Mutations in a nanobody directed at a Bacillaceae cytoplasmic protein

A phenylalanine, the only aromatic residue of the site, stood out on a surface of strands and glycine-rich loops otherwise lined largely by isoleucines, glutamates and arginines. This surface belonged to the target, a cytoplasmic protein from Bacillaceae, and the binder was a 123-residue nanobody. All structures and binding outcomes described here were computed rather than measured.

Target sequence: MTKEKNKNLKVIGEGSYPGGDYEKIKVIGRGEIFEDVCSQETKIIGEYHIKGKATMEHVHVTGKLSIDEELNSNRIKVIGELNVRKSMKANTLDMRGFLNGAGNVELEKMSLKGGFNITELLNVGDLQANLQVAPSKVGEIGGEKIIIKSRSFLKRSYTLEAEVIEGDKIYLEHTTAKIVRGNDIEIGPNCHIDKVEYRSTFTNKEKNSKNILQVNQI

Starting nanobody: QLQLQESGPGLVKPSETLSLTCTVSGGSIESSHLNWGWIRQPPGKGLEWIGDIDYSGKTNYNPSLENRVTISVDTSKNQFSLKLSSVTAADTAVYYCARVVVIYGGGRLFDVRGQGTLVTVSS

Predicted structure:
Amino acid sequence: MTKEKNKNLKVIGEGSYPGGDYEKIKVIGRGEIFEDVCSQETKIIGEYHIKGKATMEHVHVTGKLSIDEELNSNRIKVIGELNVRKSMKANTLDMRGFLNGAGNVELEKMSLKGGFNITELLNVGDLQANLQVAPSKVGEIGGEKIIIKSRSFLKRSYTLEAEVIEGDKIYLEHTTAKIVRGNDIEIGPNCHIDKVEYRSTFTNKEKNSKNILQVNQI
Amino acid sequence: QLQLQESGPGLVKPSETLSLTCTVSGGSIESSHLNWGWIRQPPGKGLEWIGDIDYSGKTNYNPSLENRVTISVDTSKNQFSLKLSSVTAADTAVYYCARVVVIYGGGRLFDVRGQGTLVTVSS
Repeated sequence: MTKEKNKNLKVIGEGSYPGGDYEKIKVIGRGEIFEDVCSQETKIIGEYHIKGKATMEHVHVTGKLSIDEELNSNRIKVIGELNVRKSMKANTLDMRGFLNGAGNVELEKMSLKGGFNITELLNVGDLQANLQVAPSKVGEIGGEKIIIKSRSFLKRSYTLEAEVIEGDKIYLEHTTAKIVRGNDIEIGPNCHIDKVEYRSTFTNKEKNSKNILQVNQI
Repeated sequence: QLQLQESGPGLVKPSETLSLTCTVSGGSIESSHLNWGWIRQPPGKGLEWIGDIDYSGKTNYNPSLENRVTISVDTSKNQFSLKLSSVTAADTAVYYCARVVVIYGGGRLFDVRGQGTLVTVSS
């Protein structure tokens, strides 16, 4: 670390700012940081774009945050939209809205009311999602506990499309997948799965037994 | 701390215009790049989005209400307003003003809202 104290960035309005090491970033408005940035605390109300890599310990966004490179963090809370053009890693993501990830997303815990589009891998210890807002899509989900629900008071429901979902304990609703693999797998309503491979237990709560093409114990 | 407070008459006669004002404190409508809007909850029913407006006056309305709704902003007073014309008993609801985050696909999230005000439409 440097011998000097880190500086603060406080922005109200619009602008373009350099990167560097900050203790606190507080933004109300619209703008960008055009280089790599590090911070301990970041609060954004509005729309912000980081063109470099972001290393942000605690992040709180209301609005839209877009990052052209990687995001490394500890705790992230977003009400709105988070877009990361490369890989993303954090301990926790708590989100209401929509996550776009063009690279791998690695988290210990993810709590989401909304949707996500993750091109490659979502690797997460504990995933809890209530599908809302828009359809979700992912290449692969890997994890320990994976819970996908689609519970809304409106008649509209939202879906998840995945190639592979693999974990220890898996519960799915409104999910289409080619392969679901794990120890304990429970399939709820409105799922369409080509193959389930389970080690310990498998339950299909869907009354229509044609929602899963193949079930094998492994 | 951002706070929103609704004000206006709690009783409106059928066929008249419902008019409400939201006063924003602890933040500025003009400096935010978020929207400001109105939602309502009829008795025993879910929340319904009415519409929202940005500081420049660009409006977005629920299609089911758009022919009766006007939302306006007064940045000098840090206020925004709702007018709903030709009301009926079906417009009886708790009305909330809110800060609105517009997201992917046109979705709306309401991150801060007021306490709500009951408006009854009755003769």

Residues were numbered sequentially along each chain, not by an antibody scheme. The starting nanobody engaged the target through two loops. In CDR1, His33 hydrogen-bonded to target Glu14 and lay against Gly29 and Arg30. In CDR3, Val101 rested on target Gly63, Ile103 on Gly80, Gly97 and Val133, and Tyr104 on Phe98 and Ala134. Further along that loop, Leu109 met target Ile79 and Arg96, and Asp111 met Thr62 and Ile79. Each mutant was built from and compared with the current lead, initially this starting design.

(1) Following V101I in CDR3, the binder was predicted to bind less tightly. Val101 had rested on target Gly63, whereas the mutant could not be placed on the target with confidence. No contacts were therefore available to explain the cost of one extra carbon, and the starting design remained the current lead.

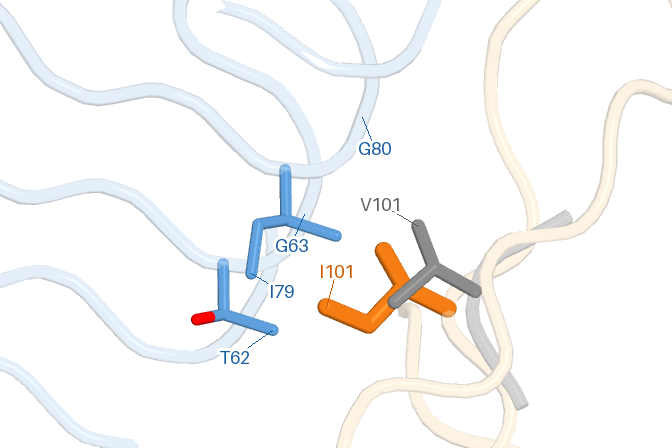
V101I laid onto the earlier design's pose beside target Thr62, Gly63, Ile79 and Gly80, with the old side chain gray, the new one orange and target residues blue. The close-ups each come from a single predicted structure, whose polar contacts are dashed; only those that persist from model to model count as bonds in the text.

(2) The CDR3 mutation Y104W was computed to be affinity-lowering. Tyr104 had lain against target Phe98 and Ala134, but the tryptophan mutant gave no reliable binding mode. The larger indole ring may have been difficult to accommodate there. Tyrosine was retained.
▬▬▬
- _WORK TO BE COMPLETED_: Copy each line above that has the word "mutant".

- _EXPECTED ANSWER_:
Residues were numbered sequentially along each chain, not by an antibody scheme. The starting nanobody engaged the target through two loops. In CDR1, His33 hydrogen-bonded to target Glu14 and lay against Gly29 and Arg30. In CDR3, Val101 rested on target Gly63, Ile103 on Gly80, Gly97 and Val133, and Tyr104 on Phe98 and Ala134. Further along that loop, Leu109 met target Ile79 and Arg96, and Asp111 met Thr62 and Ile79. Each mutant was built from and compared with the current lead, initially this starting design.
(1) Following V101I in CDR3, the binder was predicted to bind less tightly. Val101 had rested on target Gly63, whereas the mutant could not be placed on the target with confidence. No contacts were therefore available to explain the cost of one extra carbon, and the starting design remained the current lead.
(2) The CDR3 mutation Y104W was computed to be affinity-lowering. Tyr104 had lain against target Phe98 and Ala134, but the tryptophan mutant gave no reliable binding mode. The larger indole ring may have been difficult to accommodate there. Tyrosine was retained.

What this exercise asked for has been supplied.